Ignoring your bills and bank statements can be a recipe for disaster, especially if there's something important in them that you need to address. 12% of people ignored their bills or bank statements. That's the equivalent of 6 million people who could be taking risks with their finances.
We wanted to raise awareness of the issue because we know that people often ignore their post when they're having debt problems.
If you or someone you know needs debt help, you can contact our team directly.
"I'll look at it later"
Lots of people are complacent about their bills and financial statements. One in four (25% of) people we surveyed said they put their bills on a pile to read later - only to forget. And 59% have a good idea of what will be in their bills anyway so choose to ignore them.
"I'd rather not know"
But worryingly, 28% of people ignore their bills because they "never contain good news". If you can't face opening your bank statement, it's not a good sign. If you think you might need a little help to manage your finances, then we are here to help.

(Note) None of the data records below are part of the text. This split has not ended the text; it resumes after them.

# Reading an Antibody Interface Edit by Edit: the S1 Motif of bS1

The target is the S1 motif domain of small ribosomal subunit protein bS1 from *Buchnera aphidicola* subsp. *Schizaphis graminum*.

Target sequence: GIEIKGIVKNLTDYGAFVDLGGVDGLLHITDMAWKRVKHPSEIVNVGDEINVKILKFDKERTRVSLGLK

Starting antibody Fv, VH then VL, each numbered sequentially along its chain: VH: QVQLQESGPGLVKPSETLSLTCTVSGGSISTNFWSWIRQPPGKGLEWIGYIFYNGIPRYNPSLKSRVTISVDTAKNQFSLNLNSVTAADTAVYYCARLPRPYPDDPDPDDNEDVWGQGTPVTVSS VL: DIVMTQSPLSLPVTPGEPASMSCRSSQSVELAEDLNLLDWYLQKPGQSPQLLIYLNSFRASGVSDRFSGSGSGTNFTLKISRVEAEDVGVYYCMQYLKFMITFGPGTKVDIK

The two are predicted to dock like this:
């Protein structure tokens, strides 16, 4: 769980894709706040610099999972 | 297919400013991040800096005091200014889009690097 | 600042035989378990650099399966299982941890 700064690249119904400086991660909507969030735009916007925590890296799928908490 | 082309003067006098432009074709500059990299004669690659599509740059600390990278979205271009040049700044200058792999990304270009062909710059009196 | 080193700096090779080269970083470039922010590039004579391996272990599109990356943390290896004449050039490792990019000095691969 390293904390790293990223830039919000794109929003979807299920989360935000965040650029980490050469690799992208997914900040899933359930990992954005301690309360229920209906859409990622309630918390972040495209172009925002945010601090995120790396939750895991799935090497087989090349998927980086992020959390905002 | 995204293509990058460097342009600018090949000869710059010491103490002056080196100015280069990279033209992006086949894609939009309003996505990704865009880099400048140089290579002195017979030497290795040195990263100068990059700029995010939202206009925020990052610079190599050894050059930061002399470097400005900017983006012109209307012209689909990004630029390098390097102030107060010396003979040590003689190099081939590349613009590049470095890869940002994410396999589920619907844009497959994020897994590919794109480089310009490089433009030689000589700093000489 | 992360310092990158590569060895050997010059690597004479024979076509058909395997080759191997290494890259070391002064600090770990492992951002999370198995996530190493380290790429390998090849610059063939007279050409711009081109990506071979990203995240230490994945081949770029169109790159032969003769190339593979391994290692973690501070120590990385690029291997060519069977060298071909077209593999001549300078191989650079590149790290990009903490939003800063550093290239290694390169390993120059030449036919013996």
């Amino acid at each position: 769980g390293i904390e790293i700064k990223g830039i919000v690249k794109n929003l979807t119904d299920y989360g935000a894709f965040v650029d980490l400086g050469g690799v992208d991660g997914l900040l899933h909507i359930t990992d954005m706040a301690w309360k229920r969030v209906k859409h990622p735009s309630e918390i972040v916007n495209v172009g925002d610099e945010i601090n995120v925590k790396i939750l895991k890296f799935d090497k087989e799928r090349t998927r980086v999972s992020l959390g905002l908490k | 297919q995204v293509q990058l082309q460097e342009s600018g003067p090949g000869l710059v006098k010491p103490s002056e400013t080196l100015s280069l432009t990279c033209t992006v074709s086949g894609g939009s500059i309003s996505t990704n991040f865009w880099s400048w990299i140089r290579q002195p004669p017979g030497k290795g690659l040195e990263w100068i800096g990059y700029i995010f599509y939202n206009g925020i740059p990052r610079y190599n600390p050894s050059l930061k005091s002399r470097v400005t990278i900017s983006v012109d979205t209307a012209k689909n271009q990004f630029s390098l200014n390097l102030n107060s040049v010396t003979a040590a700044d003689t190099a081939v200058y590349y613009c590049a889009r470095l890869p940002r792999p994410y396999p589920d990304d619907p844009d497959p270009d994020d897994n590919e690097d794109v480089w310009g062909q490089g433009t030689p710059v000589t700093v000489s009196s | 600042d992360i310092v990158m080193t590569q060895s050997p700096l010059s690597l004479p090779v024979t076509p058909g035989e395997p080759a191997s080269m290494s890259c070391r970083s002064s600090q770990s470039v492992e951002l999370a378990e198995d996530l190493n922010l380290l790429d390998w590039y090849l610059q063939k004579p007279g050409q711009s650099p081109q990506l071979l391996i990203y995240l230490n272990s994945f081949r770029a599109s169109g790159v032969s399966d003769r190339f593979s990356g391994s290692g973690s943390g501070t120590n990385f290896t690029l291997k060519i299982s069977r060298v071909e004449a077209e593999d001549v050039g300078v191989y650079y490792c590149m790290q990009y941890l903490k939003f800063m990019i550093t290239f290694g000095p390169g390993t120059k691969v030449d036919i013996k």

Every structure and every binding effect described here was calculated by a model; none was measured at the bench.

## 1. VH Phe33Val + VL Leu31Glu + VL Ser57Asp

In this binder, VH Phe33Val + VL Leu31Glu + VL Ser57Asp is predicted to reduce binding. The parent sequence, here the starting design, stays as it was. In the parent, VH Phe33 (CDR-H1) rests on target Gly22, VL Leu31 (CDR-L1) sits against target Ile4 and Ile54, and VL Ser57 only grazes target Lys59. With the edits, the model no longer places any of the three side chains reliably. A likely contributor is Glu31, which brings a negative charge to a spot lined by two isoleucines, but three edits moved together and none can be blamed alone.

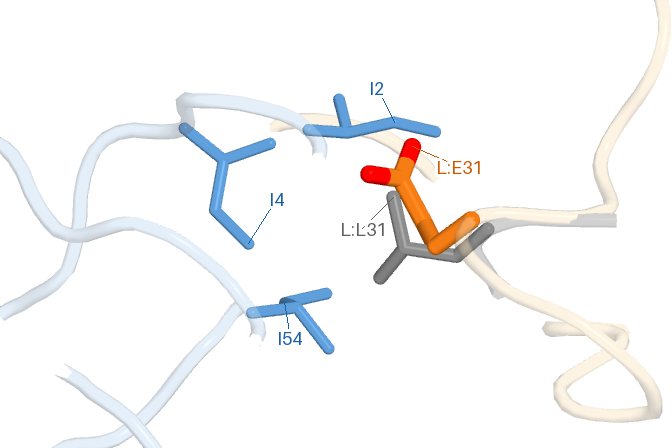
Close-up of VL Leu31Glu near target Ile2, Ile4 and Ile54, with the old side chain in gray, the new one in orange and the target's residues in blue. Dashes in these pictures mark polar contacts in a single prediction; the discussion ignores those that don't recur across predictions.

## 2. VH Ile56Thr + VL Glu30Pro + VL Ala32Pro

"Out of sight, out of mind"
You might be saving the planet if you switch to online bills, but over one in four respondents (28%) said they find their online bills and emails statements much easier to ignore than the post.
Of the people who don't open their post, 9% ignore bank statements, 6% ignore utilities bills, 6% ignore credit card bills and 5% ignore letters about taxes or benefits.
Lots of people who come to Debt Advisory Centre with debt problems have stopped reading their post. But ignoring your post doesn't make the problem go away.
The best thing you can do if you're having debt problems is face it head on, read your bills, find out what the problem is - and get help before it's too late.